WORK ITEM:
Please return exactly the line that contains "F to R at binder" and every line after it, through the last line of the records below, with no pictures.

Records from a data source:
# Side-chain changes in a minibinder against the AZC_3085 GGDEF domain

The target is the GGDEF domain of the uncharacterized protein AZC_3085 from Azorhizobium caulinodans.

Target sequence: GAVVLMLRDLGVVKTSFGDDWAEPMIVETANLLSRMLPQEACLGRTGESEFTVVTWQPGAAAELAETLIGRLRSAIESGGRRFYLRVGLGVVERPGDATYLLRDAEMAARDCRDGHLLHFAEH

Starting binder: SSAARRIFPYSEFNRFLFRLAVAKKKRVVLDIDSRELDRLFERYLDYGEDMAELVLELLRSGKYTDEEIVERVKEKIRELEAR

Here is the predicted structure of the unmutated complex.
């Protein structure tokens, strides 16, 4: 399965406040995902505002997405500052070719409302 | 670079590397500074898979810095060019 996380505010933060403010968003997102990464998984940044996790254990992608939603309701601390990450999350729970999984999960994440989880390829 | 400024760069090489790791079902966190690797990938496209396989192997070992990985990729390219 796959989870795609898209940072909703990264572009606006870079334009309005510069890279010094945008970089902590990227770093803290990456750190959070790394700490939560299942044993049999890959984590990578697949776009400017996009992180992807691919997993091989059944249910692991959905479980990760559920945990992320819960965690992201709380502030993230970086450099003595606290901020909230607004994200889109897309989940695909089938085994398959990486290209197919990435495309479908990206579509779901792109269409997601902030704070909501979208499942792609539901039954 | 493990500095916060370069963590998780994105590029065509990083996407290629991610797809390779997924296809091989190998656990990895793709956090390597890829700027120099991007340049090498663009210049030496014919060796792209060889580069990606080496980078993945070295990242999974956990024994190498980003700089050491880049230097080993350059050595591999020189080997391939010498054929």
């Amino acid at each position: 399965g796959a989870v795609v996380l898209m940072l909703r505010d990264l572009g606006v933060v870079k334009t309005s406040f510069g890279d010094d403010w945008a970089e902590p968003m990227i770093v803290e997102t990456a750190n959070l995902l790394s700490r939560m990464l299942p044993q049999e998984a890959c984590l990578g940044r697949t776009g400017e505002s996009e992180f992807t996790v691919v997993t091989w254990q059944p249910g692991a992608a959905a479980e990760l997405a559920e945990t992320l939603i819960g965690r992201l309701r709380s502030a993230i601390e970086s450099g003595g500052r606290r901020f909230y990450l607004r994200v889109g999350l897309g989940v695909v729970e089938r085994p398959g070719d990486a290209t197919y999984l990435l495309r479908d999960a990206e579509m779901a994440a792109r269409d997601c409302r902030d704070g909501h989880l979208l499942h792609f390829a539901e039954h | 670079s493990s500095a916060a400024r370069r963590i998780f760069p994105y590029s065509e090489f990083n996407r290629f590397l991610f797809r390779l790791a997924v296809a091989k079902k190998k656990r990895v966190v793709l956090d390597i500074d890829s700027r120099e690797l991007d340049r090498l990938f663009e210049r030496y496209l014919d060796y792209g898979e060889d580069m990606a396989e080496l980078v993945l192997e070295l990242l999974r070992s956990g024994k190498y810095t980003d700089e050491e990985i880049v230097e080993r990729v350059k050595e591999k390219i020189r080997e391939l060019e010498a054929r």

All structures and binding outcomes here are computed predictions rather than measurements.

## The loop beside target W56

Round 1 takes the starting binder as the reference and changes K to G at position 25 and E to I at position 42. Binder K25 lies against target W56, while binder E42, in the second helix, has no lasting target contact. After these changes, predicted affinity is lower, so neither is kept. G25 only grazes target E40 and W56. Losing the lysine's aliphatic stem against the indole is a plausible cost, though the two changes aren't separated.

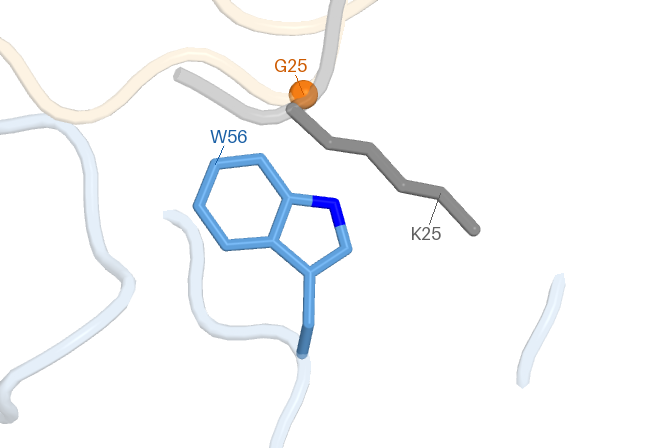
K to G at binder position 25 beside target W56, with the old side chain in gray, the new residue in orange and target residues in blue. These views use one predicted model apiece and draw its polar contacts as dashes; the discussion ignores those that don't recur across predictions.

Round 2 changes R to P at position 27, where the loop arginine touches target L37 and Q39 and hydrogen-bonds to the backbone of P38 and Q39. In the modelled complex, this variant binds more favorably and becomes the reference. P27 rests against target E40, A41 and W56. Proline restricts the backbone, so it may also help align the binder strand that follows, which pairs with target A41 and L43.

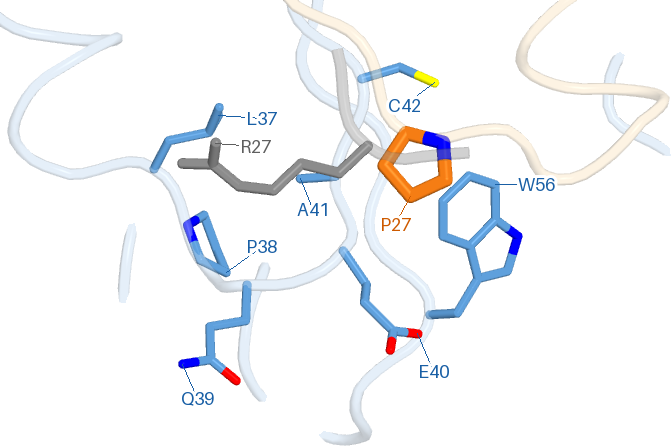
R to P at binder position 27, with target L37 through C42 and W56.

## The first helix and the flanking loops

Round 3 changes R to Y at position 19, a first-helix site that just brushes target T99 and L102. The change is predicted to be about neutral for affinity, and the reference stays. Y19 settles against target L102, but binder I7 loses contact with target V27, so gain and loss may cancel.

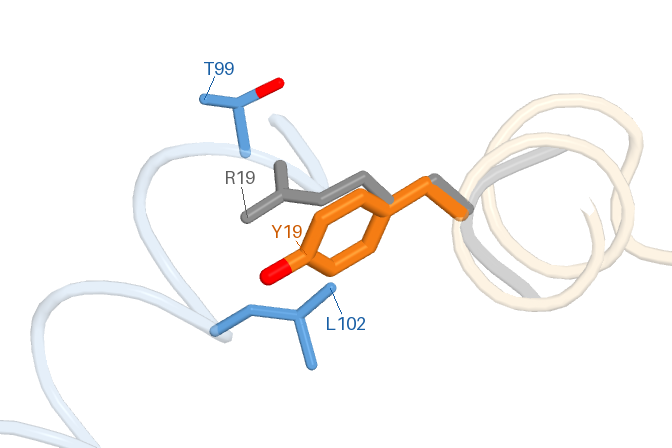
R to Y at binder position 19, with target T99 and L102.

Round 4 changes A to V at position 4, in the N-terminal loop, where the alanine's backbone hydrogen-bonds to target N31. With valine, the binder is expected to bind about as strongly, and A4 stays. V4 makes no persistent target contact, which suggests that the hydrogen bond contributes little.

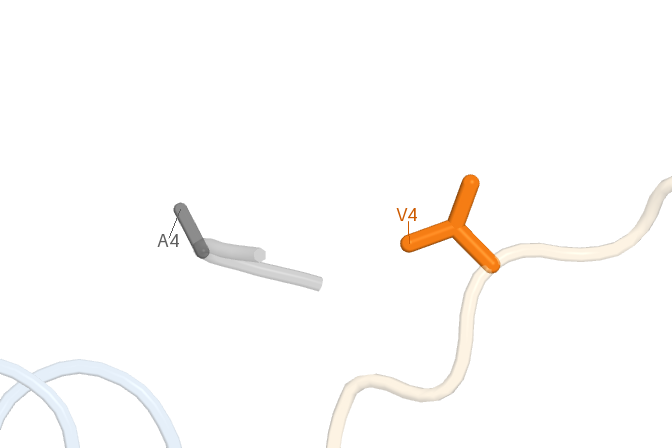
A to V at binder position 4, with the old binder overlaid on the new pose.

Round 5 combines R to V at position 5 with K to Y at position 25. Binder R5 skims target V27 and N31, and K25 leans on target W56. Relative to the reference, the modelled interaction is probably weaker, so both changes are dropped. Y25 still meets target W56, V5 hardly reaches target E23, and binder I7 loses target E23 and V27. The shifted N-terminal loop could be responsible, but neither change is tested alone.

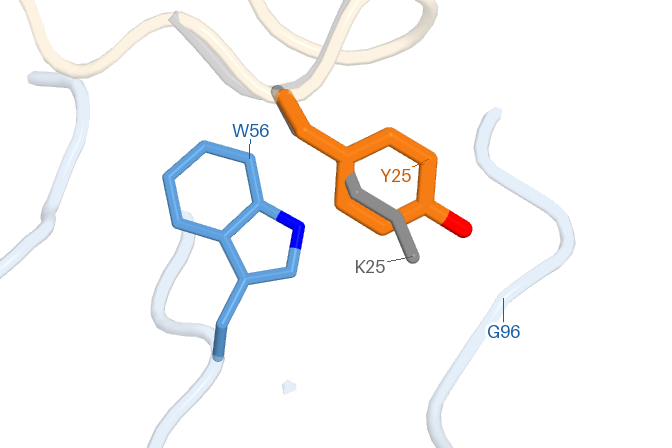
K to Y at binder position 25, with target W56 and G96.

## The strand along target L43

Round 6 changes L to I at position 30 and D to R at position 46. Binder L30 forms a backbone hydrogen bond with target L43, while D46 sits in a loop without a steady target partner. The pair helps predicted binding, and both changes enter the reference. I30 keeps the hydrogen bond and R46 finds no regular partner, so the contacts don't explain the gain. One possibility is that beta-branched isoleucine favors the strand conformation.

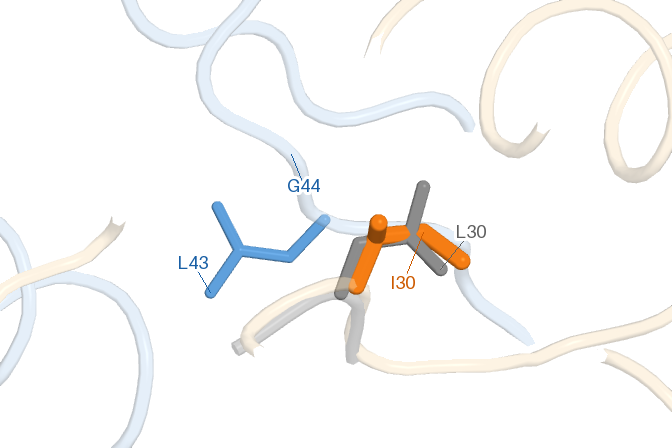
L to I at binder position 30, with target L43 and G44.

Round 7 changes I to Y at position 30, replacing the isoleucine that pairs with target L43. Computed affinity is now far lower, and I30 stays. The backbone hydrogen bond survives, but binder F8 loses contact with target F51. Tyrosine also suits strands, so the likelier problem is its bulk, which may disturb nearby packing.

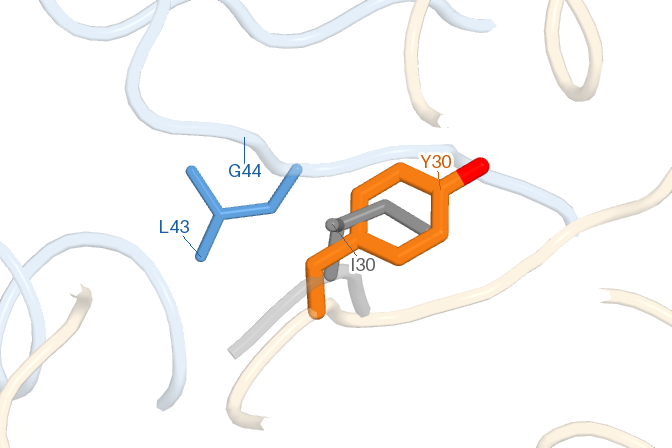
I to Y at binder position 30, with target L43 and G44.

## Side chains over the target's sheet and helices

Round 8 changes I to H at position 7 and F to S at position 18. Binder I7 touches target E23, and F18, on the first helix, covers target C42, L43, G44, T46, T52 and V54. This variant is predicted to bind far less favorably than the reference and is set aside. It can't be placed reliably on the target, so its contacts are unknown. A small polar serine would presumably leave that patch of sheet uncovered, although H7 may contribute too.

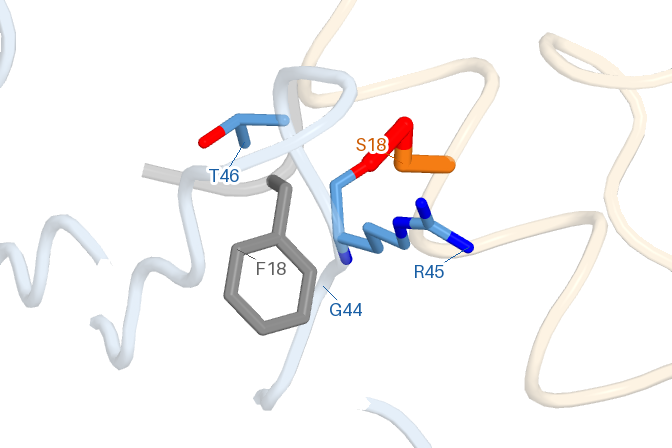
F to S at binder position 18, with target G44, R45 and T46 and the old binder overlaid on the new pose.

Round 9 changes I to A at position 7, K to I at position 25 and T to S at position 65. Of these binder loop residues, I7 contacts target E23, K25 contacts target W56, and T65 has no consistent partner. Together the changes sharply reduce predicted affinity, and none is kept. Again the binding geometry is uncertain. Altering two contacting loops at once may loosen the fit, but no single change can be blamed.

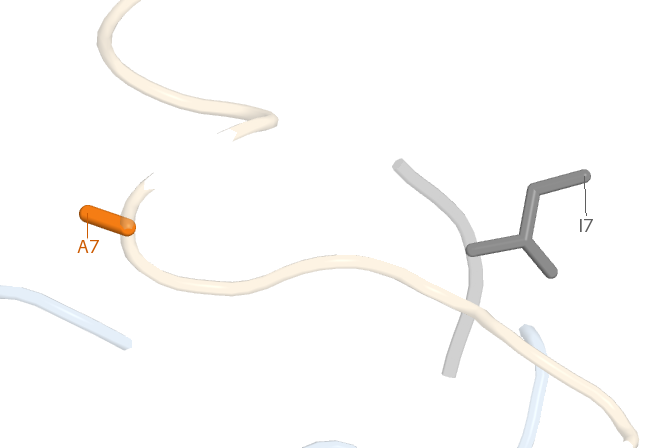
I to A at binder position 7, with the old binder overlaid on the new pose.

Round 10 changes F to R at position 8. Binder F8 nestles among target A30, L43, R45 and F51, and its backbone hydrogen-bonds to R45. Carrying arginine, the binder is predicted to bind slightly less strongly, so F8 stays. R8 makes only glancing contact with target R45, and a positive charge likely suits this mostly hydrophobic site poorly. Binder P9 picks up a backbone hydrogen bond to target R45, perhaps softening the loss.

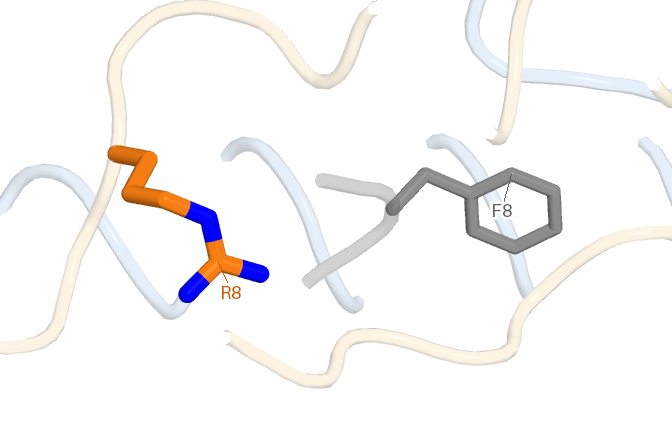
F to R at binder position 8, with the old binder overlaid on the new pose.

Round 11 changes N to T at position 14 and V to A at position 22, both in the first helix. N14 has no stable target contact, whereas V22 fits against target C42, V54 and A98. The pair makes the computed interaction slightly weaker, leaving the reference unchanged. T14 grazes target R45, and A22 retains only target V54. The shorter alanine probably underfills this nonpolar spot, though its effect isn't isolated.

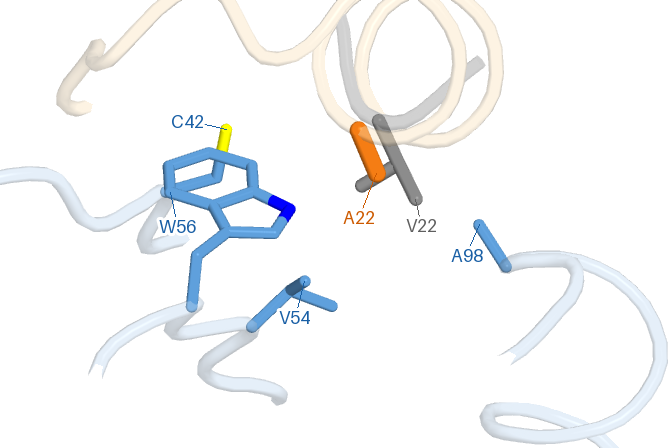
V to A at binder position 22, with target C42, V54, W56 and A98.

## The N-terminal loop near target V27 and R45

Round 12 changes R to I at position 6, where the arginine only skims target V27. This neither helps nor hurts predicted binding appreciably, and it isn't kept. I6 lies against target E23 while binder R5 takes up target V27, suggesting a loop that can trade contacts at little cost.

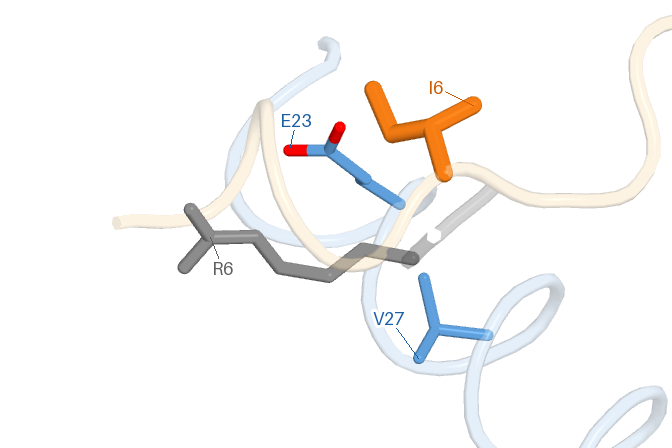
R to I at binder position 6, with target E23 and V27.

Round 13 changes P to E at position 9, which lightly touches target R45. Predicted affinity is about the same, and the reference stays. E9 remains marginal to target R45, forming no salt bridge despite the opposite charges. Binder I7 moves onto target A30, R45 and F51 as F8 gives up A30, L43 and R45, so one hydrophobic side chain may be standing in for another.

TASK SOLUTION:
F to R at binder position 8, with the old binder overlaid on the new pose.

Round 11 changes N to T at position 14 and V to A at position 22, both in the first helix. N14 has no stable target contact, whereas V22 fits against target C42, V54 and A98. The pair makes the computed interaction slightly weaker, leaving the reference unchanged. T14 grazes target R45, and A22 retains only target V54. The shorter alanine probably underfills this nonpolar spot, though its effect isn't isolated.

V to A at binder position 22, with target C42, V54, W56 and A98.

## The N-terminal loop near target V27 and R45

Round 12 changes R to I at position 6, where the arginine only skims target V27. This neither helps nor hurts predicted binding appreciably, and it isn't kept. I6 lies against target E23 while binder R5 takes up target V27, suggesting a loop that can trade contacts at little cost.

R to I at binder position 6, with target E23 and V27.

Round 13 changes P to E at position 9, which lightly touches target R45. Predicted affinity is about the same, and the reference stays. E9 remains marginal to target R45, forming no salt bridge despite the opposite charges. Binder I7 moves onto target A30, R45 and F51 as F8 gives up A30, L43 and R45, so one hydrophobic side chain may be standing in for another.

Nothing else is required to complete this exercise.